Comprising around fifty separate lots, the pieces were acquired by the late Tony Allen from some of the UK’s top dealers and range from complete tea services to individual jugs and bowls. 

New Hall holds an important place in the history of English porcelain. Active between 1781 and 1835, it was a cooperative between several Staffordshire earthenware makers, who were offered the use of the Bristol porcelain license in return for financing a factory together. 

The Staffordshire makers devised a new two-stage firing process, which finished pieces at lower temperatures than the classic hard paste porcelain. This resulted in a product with its own unique properties – known as hybrid hard-paste – that was characterised by a milky white, translucent finish with a signature grey hue. 

Over a period of fifty years, the factory produced over three thousand patterns that were known for their attractive yet functional forms. The main out-put was pieces intended for practical domestic use – such as dinner services, jugs, bowls and tea sets – with the intention of making these once luxury items more accessible to broader sections of the community. 

Eventually, the New Hall factory followed public demand and moved towards bone china production – as popularised by Spode – but its many pleasing porcelains undoubtedly helped to turn the Staffordshire Potteries, previously famed only for its earthenware, into a porcelain-producing centre of world importance. 

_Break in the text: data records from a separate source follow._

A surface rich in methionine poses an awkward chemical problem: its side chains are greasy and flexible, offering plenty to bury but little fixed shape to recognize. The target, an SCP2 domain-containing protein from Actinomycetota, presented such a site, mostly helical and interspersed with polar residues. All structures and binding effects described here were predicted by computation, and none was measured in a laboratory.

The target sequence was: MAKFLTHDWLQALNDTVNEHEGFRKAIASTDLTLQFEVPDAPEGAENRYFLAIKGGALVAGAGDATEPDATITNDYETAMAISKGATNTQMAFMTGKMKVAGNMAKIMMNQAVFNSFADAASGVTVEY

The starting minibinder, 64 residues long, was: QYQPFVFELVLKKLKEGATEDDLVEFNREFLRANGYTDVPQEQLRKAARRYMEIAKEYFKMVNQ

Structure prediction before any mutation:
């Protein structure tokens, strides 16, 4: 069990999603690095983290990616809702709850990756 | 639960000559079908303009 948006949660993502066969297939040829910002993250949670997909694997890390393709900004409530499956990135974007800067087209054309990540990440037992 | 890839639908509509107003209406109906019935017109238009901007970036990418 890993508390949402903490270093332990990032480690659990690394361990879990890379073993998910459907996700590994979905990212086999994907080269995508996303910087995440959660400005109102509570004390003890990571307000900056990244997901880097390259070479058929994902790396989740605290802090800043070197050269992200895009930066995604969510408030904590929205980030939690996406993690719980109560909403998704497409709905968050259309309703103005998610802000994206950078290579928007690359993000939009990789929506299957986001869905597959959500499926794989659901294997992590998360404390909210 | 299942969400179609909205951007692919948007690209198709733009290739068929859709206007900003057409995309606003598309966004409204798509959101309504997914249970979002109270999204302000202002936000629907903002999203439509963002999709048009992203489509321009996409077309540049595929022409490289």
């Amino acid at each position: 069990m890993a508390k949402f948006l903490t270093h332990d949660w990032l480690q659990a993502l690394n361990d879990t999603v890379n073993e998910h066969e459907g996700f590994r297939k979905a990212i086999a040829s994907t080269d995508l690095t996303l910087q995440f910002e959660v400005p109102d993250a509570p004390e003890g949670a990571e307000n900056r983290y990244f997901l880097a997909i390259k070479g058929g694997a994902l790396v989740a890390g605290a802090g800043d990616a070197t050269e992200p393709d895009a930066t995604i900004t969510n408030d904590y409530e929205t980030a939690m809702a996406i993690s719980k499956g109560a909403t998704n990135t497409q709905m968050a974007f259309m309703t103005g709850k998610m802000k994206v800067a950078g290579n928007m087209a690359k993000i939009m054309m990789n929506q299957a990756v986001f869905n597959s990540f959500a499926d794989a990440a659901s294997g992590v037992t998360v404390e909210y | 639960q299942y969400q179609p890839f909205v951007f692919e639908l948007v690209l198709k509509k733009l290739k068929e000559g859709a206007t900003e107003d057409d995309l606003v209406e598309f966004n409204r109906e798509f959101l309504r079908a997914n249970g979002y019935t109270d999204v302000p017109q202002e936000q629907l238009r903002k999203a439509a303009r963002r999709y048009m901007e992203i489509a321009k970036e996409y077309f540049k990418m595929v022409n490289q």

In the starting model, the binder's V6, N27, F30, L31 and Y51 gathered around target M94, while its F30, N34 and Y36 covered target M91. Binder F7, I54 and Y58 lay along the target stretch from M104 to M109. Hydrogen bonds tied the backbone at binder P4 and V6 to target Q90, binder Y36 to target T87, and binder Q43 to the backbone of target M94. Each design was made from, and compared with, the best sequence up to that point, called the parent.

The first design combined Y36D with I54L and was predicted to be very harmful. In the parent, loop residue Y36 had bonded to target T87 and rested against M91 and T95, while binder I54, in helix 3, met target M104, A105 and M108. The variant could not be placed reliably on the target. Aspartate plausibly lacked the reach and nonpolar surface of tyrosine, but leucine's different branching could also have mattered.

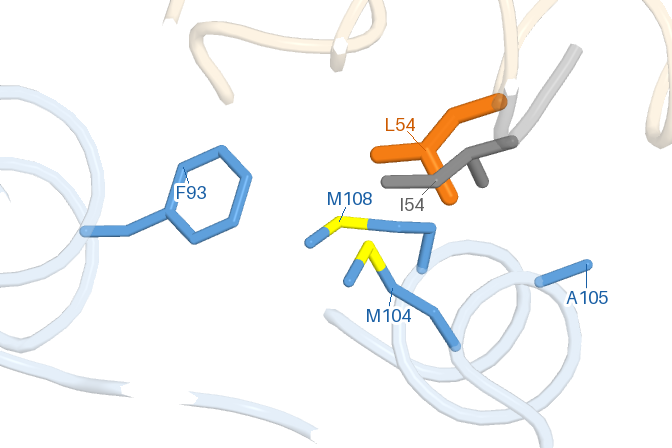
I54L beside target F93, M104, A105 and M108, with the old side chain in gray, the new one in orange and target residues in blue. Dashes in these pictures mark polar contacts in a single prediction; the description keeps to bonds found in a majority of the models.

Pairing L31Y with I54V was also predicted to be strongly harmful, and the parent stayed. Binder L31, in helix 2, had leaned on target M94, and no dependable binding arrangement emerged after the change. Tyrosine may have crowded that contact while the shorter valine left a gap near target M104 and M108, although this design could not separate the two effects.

Amongst the stand-out pieces in the Tony Allen Collection are an important plate by Fidelle Duvivier, c.1787-90 that carries a price estimate of £2,000 to £3,000; a rare cream jug, c. 1785 of ‘Low Chelsea Ewer’ form, valued between £300 and £400; and a rare pickle leaf dish, c. 1785 of vine leaf form that has a guide price of £400 to £600. 

Because of the success of New Hall, their style was often copied by other contemporary factories. Many of the New Hall pieces are also unmarked, making it difficult for collectors to pick up genuine articles. The advantage of this particular collection is that the majority of the pieces have a known provenance with full purchase details.